Matrix Laboratories received major blow with falling prices of Citalopram. The company's standalone net profit during the second quarter ended September 2005 declined by 26.9 per cent to Rs 30.65 crore from Rs 41.95 crore in the corresponding period of last year. The net sales increased to Rs 174.37 crore from Rs 162.47 crore. The corresponding quarter of last year has an exceptionally high profit due to supply of launch quantities of Citalopram to the US market.
The company has been successful in de-risking from price erosion of Citalopram. The increase in the sales of Anti-Retrovirals, Generic active pharmaceutical ingredients (API) and CRAM business segment has more than compensated the drop in Citalopram sales value.
During the quarter, the company has stepped up the R&D expenditure significantly.
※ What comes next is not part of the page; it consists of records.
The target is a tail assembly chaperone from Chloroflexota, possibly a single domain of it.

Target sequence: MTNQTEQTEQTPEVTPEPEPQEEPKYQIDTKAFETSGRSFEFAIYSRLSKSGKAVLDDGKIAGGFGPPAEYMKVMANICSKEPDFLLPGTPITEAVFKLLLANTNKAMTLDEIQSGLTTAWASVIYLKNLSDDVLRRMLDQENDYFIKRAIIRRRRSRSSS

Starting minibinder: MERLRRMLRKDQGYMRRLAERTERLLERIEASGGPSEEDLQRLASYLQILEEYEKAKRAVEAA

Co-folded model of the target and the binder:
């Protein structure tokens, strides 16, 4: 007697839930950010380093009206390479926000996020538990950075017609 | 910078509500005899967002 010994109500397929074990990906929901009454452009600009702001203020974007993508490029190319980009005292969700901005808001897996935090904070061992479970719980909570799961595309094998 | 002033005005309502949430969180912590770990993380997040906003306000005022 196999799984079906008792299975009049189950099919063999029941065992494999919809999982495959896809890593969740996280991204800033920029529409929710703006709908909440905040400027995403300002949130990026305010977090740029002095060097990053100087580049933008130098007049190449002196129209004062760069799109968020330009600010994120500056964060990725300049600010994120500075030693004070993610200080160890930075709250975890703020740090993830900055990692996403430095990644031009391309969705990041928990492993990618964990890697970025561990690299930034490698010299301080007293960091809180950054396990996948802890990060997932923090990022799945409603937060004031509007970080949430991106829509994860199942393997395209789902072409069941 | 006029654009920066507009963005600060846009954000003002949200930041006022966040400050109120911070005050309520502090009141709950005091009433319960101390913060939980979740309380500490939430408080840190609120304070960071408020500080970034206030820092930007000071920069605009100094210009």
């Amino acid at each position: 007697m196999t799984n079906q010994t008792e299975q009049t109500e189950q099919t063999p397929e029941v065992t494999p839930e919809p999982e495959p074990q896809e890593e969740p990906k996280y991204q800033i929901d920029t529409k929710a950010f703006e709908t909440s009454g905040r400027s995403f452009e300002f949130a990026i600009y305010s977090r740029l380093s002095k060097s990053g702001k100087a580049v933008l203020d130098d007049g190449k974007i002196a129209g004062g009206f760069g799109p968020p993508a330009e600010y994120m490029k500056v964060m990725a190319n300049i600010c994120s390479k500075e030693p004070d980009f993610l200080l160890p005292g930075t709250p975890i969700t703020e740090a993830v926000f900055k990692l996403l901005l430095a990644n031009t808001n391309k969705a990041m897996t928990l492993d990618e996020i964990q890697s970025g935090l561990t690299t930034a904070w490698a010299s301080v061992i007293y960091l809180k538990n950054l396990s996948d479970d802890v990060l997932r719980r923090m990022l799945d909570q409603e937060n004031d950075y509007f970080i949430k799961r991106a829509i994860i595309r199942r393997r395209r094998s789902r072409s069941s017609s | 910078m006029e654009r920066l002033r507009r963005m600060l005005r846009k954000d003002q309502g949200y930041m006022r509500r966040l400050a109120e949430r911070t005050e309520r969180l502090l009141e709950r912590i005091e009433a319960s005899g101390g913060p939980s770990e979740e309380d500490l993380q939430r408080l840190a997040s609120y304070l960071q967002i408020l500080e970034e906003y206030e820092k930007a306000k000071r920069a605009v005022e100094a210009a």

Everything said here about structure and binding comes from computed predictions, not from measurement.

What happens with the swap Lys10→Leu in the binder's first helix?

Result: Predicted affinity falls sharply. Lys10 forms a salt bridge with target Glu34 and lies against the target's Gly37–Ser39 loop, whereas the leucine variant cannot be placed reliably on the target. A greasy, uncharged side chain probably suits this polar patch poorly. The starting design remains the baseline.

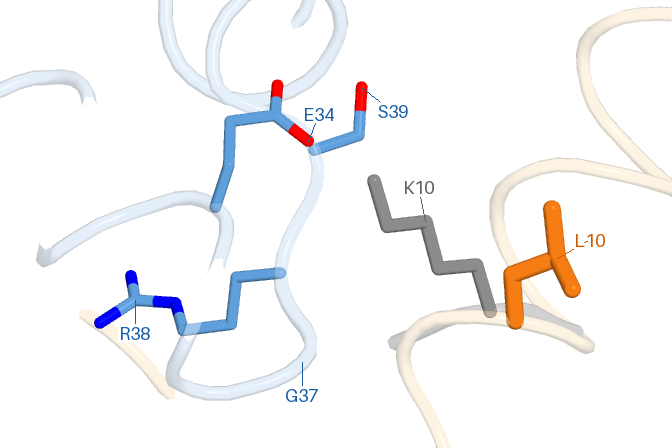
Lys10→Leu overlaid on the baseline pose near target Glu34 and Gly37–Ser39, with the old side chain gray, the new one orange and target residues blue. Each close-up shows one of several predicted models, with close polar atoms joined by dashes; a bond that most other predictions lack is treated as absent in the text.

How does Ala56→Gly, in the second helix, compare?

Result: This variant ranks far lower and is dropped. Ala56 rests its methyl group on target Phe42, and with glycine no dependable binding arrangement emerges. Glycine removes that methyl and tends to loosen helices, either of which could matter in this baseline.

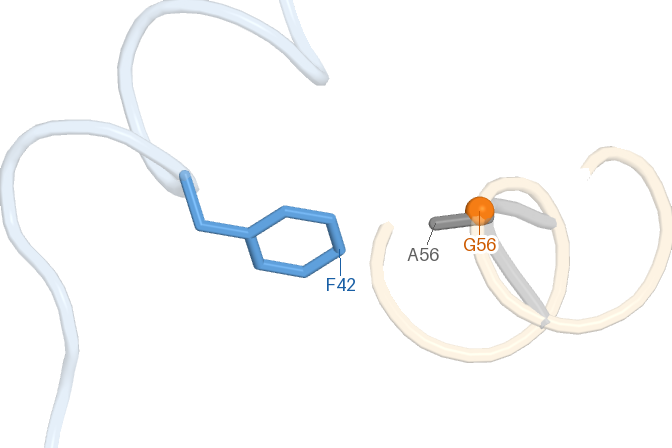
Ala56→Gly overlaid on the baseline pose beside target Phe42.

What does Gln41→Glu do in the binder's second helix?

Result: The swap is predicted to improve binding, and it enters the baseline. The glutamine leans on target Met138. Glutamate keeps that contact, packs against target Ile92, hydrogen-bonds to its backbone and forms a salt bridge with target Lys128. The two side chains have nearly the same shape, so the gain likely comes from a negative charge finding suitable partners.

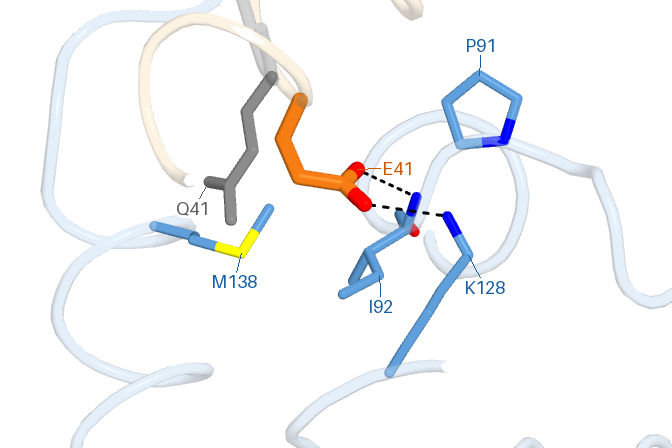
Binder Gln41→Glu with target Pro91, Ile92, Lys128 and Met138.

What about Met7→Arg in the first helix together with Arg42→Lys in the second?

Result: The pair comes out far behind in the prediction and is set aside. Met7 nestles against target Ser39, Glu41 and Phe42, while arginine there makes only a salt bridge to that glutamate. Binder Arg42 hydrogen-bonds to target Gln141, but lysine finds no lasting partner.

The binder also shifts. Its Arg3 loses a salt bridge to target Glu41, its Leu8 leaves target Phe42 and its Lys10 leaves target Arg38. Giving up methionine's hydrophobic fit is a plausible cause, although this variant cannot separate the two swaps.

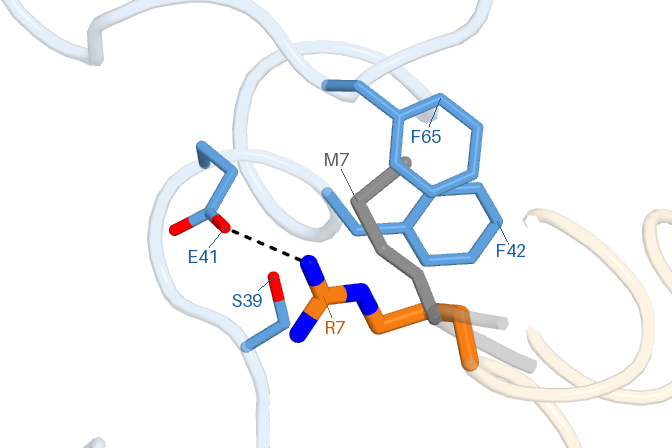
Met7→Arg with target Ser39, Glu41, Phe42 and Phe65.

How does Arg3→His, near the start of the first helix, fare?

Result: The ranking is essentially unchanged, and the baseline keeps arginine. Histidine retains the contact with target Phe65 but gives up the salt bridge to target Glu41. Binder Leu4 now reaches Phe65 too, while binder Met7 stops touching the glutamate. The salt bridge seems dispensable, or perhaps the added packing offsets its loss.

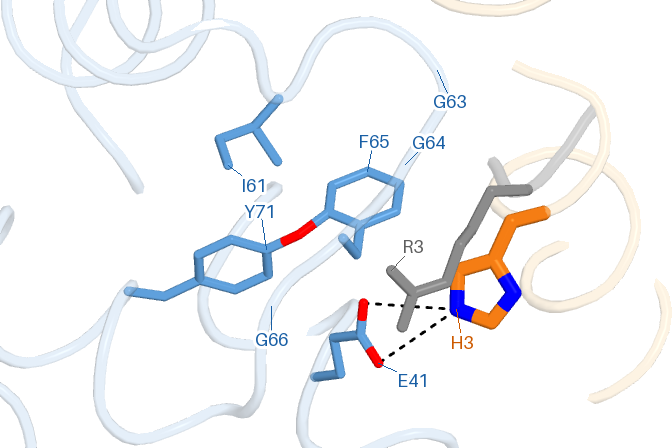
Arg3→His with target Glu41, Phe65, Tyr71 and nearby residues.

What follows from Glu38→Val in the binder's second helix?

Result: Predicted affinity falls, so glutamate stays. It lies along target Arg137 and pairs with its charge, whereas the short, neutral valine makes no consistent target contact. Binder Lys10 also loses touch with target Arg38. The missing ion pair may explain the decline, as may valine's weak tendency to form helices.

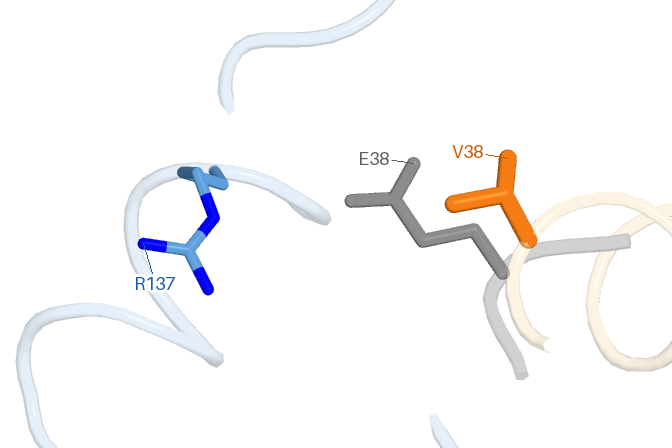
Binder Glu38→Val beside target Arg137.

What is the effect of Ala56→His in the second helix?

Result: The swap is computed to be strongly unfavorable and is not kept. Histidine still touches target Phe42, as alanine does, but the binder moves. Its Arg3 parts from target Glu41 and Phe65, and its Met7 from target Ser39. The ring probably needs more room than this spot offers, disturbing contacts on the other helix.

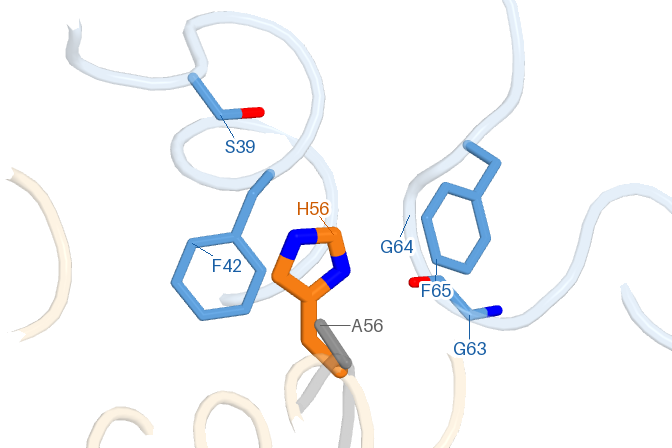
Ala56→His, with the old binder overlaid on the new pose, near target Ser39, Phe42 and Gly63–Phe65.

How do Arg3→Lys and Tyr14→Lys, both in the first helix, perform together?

The company has filed four DMFs with the US FDA, taking the total number of US DMFs to 54 as at the end of September 2005. On innovation front, the total number of patents reached to 45.
"Various strategic steps and consolidation measures initiated by the company in the recent past are taking shape as envisaged. The benefits emanating out of these initiatives are expected to yield good results in the near future," said N Prasad, the executive chairman of Matrix.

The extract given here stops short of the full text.